实验室能配多余的病人服已经是意外之喜,靳止晏死活不愿意,宁可两人光着睡。靳宜放软声音把软话说尽,靳止晏才不情不愿地拿起病人服,替他穿上。
彼时已经夜深人静。
隔音好的优点是无人打扰,坏处是不知道外面的情况。
靳止晏不怎么在乎外面那些人,靳宜却有些在意。靳止晏失控是因他而起,造成的人员伤害自然要由他去善后。

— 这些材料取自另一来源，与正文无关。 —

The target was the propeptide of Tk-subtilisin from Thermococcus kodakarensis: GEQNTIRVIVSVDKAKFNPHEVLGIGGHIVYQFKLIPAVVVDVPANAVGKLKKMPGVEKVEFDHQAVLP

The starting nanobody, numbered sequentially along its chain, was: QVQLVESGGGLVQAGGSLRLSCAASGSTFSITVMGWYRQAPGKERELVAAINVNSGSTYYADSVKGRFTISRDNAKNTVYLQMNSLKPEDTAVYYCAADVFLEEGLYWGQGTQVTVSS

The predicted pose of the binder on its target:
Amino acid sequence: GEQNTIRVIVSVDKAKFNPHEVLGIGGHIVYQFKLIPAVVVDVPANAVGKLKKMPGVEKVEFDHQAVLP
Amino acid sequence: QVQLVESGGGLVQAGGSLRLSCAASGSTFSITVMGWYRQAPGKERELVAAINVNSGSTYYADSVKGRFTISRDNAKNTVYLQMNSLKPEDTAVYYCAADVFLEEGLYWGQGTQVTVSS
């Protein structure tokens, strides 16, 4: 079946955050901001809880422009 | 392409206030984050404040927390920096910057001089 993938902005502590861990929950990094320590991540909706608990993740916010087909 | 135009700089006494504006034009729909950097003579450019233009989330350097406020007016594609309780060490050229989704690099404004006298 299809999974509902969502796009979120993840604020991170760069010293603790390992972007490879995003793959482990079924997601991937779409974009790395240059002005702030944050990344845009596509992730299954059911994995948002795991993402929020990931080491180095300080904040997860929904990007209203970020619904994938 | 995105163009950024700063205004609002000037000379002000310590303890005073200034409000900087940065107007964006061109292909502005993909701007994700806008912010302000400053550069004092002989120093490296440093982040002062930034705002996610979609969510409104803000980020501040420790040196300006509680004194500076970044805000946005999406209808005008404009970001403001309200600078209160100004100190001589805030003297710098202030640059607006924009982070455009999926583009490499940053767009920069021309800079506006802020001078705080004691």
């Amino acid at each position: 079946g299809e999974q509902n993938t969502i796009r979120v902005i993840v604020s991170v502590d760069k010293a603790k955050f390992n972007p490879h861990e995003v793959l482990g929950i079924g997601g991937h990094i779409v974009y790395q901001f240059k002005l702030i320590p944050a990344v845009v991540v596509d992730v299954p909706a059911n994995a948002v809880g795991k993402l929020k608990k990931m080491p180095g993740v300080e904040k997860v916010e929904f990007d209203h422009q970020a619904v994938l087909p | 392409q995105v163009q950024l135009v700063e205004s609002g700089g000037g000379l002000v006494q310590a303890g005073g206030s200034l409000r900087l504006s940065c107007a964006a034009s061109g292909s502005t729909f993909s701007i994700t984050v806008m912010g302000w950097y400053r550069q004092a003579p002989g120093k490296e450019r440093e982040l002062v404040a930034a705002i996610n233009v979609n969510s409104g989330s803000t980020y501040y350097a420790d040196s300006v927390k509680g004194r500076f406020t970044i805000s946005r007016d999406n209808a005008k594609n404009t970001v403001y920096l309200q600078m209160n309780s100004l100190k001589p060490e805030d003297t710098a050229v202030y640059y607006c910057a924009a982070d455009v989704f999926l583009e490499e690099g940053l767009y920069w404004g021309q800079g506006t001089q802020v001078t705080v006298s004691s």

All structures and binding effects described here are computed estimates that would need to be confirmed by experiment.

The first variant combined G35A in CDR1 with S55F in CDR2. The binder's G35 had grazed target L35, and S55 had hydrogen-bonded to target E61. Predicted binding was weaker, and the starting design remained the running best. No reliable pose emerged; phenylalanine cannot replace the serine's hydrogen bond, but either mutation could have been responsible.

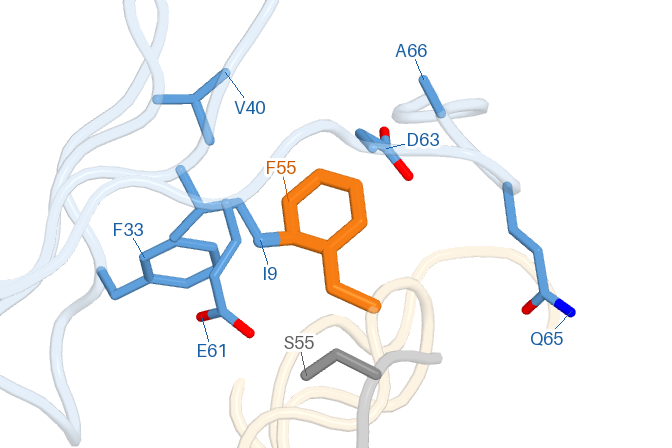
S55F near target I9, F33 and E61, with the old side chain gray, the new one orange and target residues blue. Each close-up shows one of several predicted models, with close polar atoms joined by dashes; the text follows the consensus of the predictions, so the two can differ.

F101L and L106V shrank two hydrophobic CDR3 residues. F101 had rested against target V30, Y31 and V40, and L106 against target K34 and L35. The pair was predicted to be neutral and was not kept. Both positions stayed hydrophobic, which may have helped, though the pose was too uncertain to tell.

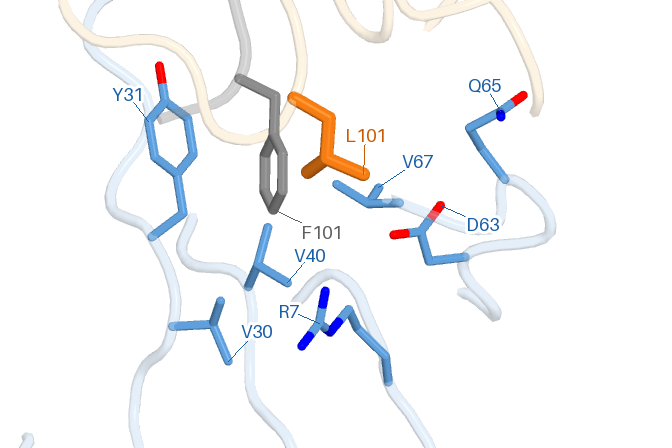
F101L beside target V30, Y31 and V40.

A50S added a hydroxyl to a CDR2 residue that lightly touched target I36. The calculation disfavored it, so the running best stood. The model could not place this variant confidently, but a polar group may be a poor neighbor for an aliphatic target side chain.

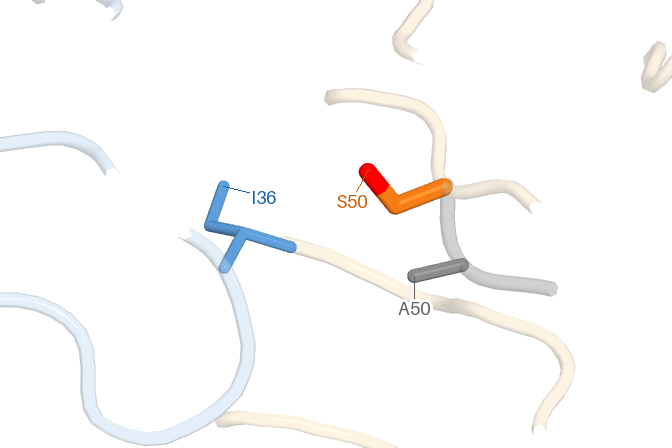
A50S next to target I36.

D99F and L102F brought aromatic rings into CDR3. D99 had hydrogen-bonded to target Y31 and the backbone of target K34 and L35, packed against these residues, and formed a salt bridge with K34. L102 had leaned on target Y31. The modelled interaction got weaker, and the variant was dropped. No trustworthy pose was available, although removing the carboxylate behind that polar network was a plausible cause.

靳宜这么想着,嘴唇下意识的抿了起来,突然,后颈传来一阵温热。
靳止晏掌心拢在靳宜的后颈上,轻轻抚着,“别想了,睡觉。”
“……”
靳宜抬眸看去,对上靳止晏的赤眸,心里有种说不上来的微妙感。
就有种……从小照顾到大的小崽子长大成人,有一天猛地意识到,他已经变成了可以依靠的存在。
很矫情。
一点不像靳宜的风格。
靳宜笑了笑,心里暗想,以后真的不会再瞒着他了。
“我什么也没想。”
靳宜低语一句,很老实地合上眼睛,靠在靳止晏怀里睡着了。
睡了不知道多久,靳宜“醒了”。
至于为什么是双引号,因为靳宜清楚自己还在梦里。
他上一秒还在靳止晏怀里,而下一秒,他坐在了实验室角落。
此实验室非彼实验室。
周遭一片雪白,矮腿机器人“滴滴滴”地响着,声音熟悉又陌生。
靳宜愣神半秒,很快镇定下来,巡视四周,知道自己又陷入了那段梦。
这是怎么回事?
距离上次入梦已经过了好几个月,靳宜记得那次也是毫无预兆,他被束在实验室的床上,机器人刺耳地通报:“警告!”
这次和那次一样?
靳宜一个失神,忽然觉得心脏沉甸甸的,大脑宛如被亿万根细针刺穿,他不由地跪在地上,手撑着地。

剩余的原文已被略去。